Stored records:
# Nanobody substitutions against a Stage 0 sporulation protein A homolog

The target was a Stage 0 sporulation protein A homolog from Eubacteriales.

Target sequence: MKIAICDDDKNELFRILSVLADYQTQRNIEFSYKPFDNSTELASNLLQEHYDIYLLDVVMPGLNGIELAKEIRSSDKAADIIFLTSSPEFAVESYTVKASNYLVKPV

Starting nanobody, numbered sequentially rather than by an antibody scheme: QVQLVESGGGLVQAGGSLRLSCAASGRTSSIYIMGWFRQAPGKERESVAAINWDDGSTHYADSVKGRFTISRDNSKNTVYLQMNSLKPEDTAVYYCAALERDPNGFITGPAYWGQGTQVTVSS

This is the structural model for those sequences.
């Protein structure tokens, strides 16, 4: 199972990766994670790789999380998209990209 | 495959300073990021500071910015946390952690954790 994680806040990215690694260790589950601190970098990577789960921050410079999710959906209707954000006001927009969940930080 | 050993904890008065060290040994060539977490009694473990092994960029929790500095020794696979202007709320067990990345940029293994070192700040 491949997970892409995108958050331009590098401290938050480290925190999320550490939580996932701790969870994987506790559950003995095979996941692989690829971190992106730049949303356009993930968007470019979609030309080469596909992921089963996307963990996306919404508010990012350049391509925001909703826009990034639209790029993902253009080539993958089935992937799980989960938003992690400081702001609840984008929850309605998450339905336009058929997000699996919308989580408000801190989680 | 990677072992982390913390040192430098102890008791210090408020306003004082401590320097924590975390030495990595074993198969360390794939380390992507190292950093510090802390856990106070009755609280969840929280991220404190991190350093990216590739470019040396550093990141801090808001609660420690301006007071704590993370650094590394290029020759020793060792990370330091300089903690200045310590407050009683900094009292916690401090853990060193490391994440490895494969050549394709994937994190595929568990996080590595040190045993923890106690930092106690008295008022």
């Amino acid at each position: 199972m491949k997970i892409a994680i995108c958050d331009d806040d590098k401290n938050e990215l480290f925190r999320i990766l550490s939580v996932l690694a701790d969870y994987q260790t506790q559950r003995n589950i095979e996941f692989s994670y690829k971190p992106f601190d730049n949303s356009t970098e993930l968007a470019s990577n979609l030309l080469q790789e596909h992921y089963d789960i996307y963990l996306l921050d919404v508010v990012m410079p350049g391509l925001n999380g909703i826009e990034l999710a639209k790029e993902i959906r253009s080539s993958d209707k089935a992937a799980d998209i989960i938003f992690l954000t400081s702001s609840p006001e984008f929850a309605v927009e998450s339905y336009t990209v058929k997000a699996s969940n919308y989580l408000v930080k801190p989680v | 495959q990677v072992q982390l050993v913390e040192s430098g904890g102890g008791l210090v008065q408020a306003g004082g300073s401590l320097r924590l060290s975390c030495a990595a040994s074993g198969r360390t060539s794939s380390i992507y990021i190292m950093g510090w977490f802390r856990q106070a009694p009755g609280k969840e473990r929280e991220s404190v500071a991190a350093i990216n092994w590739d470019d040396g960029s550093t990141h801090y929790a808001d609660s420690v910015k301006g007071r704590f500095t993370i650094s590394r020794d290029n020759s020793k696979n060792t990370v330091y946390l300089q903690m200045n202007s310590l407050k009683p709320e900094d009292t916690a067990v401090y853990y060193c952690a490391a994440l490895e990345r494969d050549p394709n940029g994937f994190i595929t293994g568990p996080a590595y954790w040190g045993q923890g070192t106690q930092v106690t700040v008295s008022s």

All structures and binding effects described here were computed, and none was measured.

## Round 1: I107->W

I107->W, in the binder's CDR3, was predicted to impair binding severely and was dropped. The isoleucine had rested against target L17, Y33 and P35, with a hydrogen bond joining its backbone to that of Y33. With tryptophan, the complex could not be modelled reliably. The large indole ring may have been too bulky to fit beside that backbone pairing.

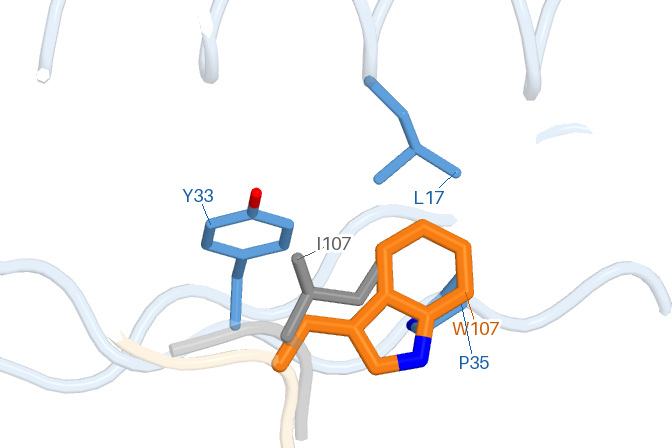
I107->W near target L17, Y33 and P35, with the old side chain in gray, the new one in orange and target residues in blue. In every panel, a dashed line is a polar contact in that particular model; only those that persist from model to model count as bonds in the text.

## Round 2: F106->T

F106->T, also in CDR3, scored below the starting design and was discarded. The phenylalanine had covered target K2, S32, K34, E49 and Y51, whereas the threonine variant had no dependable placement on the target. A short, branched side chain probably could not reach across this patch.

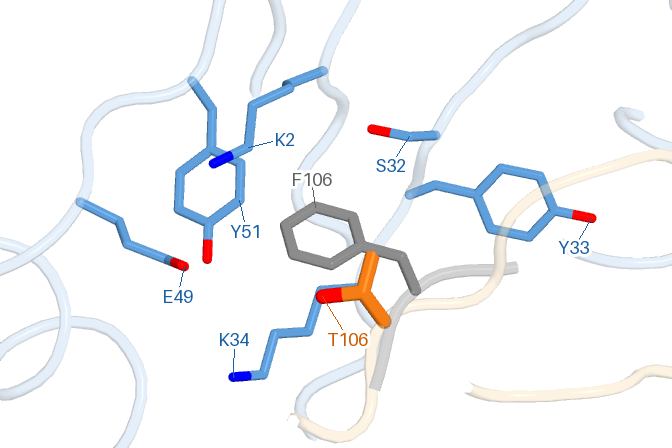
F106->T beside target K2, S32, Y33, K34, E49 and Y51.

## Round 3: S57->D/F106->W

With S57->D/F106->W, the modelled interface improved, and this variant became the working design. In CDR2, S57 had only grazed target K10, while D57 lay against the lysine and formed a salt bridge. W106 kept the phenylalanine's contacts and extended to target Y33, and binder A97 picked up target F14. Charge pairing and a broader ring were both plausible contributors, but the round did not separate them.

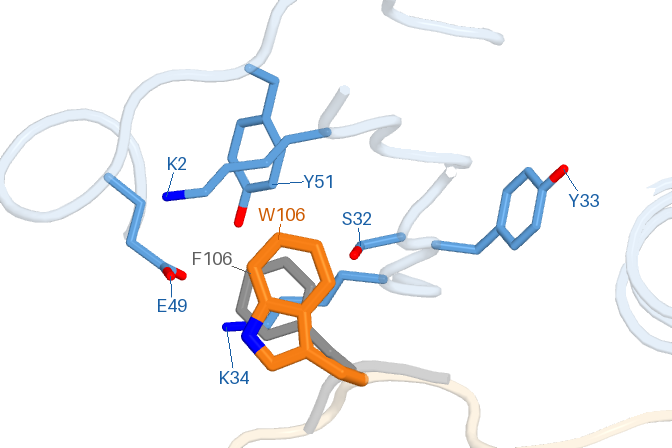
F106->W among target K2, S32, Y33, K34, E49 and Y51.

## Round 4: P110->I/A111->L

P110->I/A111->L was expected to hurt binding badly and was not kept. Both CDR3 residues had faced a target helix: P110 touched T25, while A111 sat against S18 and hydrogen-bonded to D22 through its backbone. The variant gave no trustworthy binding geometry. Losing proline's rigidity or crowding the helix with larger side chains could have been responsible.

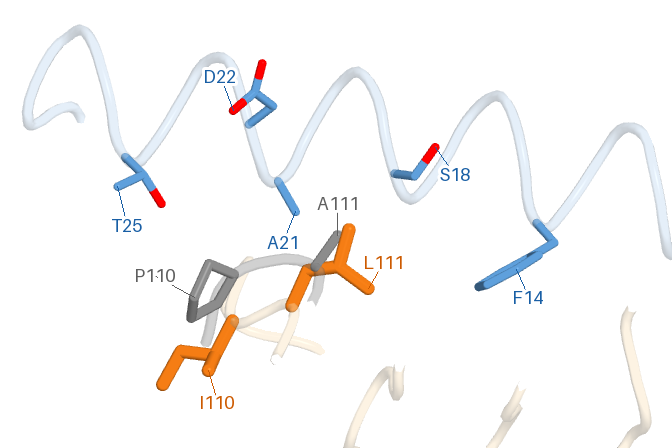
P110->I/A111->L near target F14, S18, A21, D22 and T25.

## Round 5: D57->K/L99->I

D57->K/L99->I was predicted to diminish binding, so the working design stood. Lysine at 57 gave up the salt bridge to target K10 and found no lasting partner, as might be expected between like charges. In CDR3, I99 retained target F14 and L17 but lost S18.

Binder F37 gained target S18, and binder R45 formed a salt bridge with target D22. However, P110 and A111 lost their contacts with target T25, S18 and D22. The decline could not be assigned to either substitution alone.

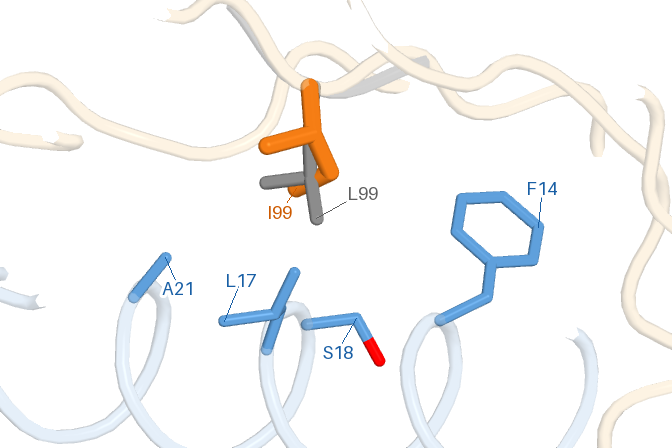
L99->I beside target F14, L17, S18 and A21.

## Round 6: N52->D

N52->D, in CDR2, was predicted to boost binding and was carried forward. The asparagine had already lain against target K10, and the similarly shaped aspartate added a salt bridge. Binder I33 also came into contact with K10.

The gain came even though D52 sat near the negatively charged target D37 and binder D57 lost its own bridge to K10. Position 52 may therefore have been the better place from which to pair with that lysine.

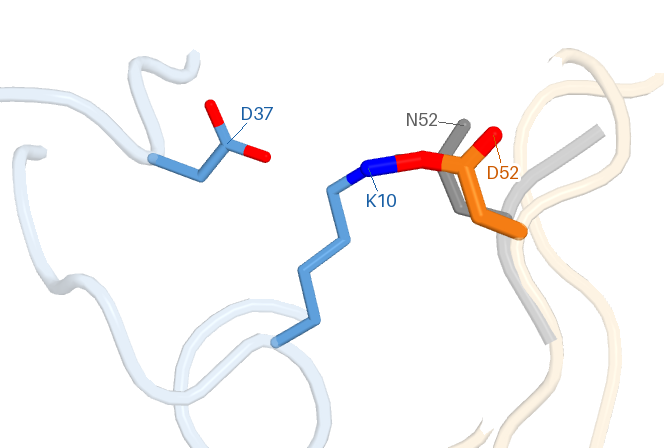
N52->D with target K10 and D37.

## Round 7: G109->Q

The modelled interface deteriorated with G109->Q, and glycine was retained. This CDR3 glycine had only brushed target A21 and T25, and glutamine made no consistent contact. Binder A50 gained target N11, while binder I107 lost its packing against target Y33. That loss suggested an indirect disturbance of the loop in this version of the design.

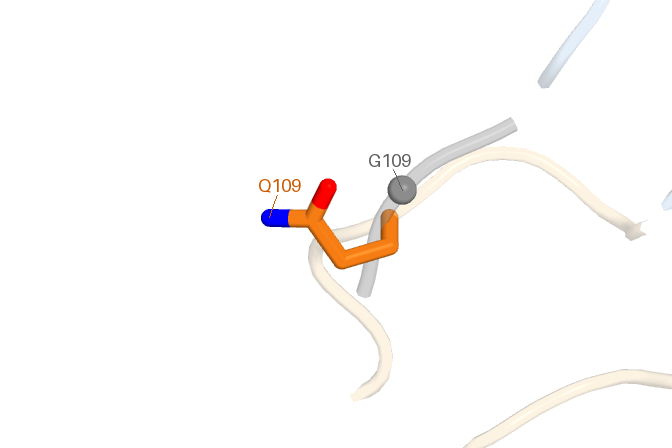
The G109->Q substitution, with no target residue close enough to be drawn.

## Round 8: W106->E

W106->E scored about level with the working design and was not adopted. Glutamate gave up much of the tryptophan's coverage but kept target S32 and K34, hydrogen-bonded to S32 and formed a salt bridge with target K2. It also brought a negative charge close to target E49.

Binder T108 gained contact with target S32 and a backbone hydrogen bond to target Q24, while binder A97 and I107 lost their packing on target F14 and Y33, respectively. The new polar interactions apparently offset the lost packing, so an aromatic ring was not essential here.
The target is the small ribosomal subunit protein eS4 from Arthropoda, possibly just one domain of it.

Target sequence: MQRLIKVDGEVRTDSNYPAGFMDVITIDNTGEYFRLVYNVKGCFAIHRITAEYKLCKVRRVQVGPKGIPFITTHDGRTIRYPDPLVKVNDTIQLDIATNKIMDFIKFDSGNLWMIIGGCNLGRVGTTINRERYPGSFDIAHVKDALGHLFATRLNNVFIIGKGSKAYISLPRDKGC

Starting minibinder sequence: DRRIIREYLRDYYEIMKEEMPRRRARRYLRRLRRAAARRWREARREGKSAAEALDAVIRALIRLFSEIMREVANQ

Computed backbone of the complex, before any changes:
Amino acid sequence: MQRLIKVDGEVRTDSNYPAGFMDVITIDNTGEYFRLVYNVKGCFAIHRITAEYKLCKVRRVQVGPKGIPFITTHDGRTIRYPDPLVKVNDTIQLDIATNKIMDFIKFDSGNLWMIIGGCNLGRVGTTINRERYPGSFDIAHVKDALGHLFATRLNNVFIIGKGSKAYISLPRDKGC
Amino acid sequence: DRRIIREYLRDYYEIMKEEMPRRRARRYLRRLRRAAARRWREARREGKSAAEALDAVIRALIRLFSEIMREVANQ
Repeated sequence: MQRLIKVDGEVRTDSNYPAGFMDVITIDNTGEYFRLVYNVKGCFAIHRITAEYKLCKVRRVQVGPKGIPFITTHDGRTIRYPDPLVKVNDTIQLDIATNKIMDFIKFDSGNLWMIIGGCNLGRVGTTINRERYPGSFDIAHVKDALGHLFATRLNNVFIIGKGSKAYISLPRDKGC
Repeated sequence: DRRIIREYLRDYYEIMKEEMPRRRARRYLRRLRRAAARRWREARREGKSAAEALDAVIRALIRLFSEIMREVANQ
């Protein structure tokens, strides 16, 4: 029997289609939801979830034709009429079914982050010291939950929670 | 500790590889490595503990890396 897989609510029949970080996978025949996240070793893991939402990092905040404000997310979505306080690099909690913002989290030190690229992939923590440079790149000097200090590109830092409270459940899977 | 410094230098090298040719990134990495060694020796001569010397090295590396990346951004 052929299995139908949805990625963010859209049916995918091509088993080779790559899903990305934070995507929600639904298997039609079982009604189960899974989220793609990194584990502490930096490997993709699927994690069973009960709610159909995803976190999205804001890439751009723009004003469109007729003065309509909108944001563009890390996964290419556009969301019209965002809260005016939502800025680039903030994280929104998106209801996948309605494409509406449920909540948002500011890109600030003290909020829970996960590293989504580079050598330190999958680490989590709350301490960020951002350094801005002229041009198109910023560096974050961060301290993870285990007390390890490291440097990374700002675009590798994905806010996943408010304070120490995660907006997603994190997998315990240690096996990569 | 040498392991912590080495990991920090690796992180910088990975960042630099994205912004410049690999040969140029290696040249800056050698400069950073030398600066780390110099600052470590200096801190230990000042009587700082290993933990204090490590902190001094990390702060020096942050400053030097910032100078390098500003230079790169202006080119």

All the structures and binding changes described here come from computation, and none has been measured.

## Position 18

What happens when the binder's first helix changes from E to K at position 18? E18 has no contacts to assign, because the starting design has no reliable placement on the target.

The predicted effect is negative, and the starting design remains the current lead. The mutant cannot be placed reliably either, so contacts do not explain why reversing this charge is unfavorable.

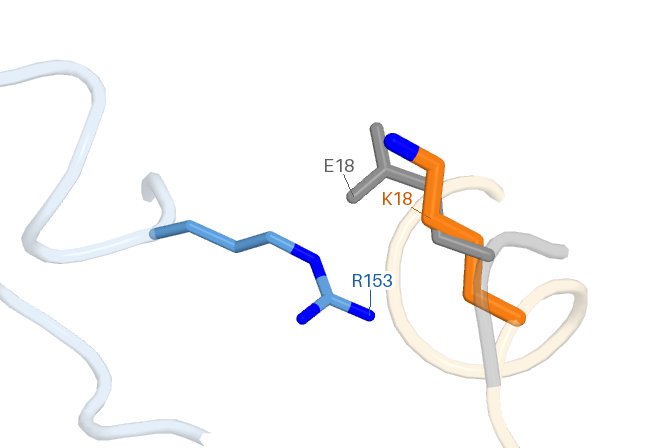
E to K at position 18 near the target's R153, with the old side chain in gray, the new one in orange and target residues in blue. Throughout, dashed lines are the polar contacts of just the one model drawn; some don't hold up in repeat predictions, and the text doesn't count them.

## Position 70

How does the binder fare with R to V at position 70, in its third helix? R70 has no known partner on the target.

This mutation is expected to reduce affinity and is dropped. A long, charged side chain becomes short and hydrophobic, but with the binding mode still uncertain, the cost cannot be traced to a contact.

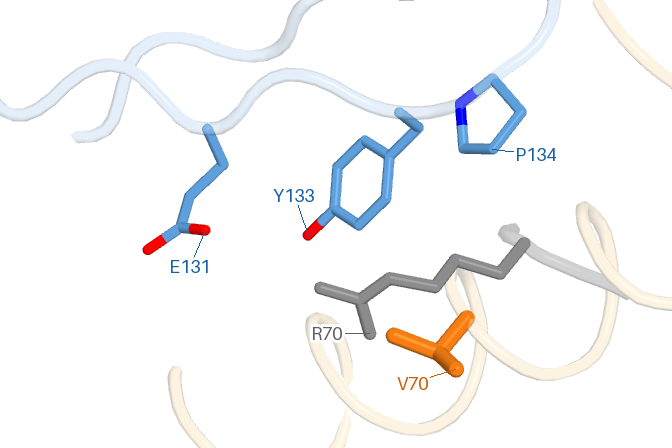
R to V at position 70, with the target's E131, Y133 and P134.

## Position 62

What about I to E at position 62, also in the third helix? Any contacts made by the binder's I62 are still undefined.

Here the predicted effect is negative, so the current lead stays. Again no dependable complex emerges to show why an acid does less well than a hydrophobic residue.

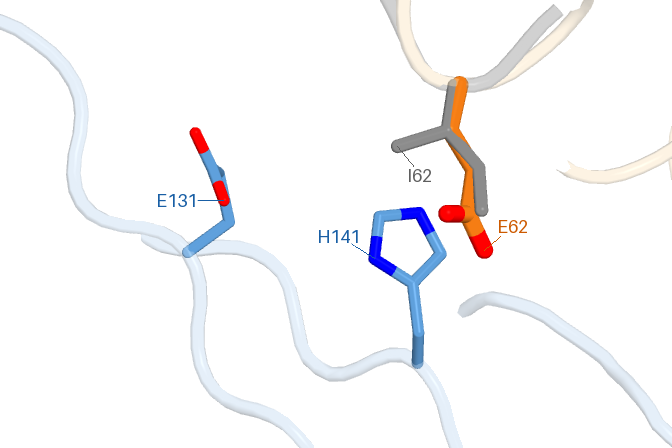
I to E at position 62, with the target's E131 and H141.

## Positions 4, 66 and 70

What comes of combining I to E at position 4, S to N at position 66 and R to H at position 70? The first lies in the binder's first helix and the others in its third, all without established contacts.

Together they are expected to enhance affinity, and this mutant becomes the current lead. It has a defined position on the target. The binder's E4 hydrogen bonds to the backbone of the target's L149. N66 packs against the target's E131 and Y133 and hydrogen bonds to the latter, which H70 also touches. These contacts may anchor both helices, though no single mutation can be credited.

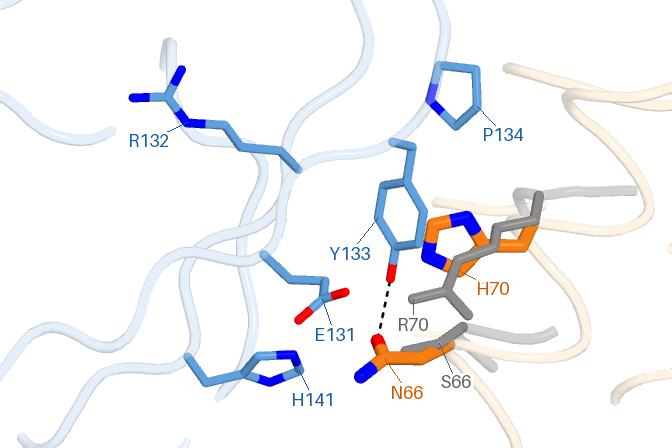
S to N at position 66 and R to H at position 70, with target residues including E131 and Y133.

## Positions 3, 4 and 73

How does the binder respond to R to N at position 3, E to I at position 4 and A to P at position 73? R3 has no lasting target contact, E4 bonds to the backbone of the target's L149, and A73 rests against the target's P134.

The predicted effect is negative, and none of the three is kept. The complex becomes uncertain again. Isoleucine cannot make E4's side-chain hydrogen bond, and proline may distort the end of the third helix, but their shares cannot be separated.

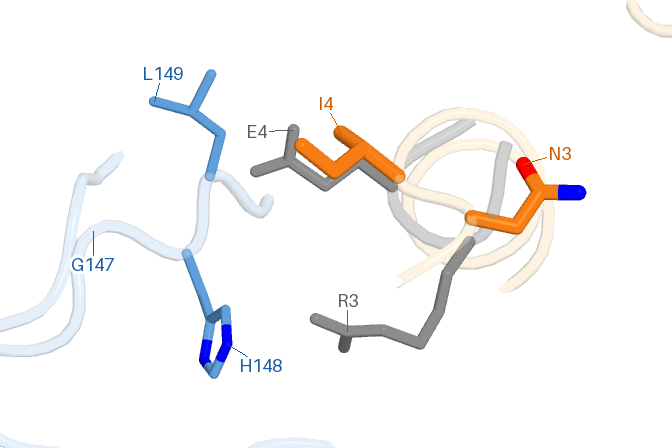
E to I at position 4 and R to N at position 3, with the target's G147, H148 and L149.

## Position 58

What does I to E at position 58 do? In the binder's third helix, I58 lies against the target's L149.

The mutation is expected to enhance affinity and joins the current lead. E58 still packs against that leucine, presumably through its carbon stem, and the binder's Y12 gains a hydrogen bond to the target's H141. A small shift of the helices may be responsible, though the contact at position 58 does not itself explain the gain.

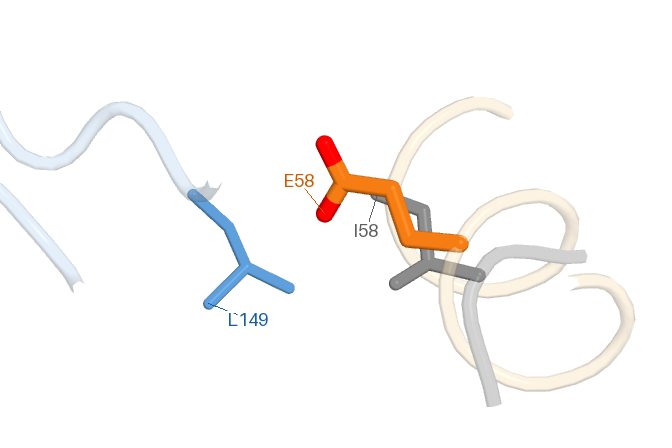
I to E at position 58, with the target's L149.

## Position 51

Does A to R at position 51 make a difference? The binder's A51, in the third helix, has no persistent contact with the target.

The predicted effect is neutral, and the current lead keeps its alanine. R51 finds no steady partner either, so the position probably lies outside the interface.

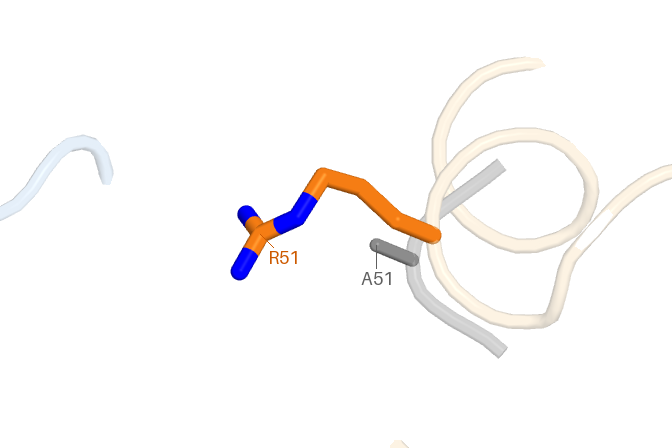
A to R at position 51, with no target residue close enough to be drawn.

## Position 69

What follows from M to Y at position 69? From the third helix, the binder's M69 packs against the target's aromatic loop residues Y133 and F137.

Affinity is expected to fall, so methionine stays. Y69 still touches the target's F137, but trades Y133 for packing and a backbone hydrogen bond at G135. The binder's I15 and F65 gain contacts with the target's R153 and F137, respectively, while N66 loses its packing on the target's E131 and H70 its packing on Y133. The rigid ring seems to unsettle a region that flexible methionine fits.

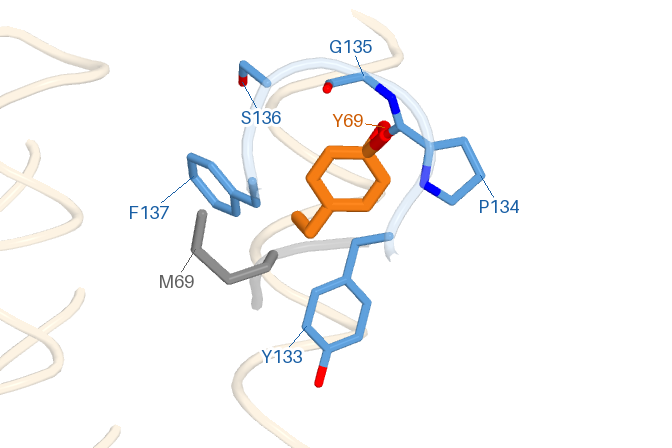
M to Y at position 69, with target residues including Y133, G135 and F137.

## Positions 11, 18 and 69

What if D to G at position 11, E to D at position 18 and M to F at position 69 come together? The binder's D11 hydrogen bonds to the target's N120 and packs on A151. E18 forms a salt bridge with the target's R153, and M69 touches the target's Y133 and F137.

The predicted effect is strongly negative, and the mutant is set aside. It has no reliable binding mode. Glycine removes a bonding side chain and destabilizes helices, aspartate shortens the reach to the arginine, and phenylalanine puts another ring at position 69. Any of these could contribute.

WORK REQUIRED
Check all the records above and select each line where the string "small" is found.

TASK ANSWER
The target is the small ribosomal subunit protein eS4 from Arthropoda, possibly just one domain of it.
The mutation is expected to enhance affinity and joins the current lead. E58 still packs against that leucine, presumably through its carbon stem, and the binder's Y12 gains a hydrogen bond to the target's H141. A small shift of the helices may be responsible, though the contact at position 58 does not itself explain the gain.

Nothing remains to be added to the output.